In 2018, Volkswagen entered partnership with Google to investigate how quantum computing could shape battery chemistry to achieve high energy density with improved safety and robustness. This research was established at VW’s CODE Lab in San Francisco, USA, and investigated how newly developed algorithms could be used to replicate the structure of electrified vehicle batteries. Early successes included precisely simulating molecules such as lithium-hydrogen and carbon chains. According to VW, their quantum computing solution will be able to simulate full battery packs, producing a battery design which will be a configurable chemical blueprint ready for production.

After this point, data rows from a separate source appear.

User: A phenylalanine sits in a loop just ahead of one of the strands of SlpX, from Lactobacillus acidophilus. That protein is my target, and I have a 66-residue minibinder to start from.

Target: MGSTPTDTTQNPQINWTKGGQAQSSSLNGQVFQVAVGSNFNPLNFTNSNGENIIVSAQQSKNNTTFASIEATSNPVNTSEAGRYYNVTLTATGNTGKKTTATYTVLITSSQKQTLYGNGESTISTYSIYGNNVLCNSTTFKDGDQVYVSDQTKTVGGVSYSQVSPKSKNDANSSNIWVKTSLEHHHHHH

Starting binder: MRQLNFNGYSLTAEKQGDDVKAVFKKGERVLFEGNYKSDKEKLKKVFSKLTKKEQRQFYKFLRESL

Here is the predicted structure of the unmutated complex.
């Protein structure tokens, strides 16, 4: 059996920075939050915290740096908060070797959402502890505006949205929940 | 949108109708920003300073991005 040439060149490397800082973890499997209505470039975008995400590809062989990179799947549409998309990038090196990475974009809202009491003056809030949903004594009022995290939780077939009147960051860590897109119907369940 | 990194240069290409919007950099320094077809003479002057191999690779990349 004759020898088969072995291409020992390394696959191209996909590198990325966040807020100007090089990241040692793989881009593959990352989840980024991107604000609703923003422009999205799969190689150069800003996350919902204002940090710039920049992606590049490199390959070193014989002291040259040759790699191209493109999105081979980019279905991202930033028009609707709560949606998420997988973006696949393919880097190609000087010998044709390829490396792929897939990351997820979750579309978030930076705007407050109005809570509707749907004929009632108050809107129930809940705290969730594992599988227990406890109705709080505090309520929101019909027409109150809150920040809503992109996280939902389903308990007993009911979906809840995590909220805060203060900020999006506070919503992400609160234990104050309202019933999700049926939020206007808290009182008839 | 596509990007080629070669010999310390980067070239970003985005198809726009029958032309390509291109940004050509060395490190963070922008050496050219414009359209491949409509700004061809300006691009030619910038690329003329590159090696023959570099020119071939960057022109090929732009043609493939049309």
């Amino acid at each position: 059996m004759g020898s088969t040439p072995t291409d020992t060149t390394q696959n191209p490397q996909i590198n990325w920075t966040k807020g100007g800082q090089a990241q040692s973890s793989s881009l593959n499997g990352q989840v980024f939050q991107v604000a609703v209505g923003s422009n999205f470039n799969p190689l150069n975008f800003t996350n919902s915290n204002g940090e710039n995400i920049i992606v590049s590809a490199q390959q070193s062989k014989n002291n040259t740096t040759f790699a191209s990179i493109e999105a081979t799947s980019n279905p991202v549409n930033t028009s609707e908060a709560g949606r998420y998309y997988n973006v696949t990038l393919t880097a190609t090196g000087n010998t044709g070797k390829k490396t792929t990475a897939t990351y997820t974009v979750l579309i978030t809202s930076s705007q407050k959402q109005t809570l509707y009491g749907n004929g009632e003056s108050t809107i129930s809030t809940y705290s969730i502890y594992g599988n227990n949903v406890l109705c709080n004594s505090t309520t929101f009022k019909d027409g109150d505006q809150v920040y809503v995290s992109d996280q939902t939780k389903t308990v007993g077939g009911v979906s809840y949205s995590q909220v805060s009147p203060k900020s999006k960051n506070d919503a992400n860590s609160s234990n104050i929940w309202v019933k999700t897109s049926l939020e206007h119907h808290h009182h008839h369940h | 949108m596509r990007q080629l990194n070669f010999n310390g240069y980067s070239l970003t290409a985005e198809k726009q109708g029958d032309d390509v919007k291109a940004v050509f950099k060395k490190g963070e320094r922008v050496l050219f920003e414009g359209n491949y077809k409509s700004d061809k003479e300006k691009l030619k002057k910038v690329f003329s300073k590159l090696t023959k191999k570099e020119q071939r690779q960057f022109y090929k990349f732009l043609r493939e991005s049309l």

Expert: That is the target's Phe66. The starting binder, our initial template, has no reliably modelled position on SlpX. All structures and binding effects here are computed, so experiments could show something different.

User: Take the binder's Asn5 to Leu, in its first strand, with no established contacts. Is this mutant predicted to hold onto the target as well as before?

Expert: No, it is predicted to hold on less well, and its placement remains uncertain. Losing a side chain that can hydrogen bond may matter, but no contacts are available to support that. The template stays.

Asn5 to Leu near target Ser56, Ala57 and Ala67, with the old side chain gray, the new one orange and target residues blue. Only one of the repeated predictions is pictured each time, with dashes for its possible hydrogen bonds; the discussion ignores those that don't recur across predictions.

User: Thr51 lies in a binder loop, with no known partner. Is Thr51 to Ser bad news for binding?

PsiQuantum partnered with Mercedes-Benz in 2022 to create a quantum algorithm that simulates the effects of fluoroethylene carbonate, a popular electrolyte addition that boosts battery performance. Their most current research focused on how fault-tolerant quantum computing could be used to optimise battery design. It was only through use of quantum computing that new optimal battery configurations related to battery chemistry were discovered. Use of quantum computing contributed to reduced resource overheads and a more manageable application compared to classical computing.
IBM has partnered with several automakers including Mercedes-Benz to help build the next generation of batteries for electric vehicles using quantum computing. It has partnered with Daimler to use the power of quantum computing to develop solid-state batteries for EVs. The company has also partnered with Mitsubishi Chemical to develop Lithium air batteries using quantum computing.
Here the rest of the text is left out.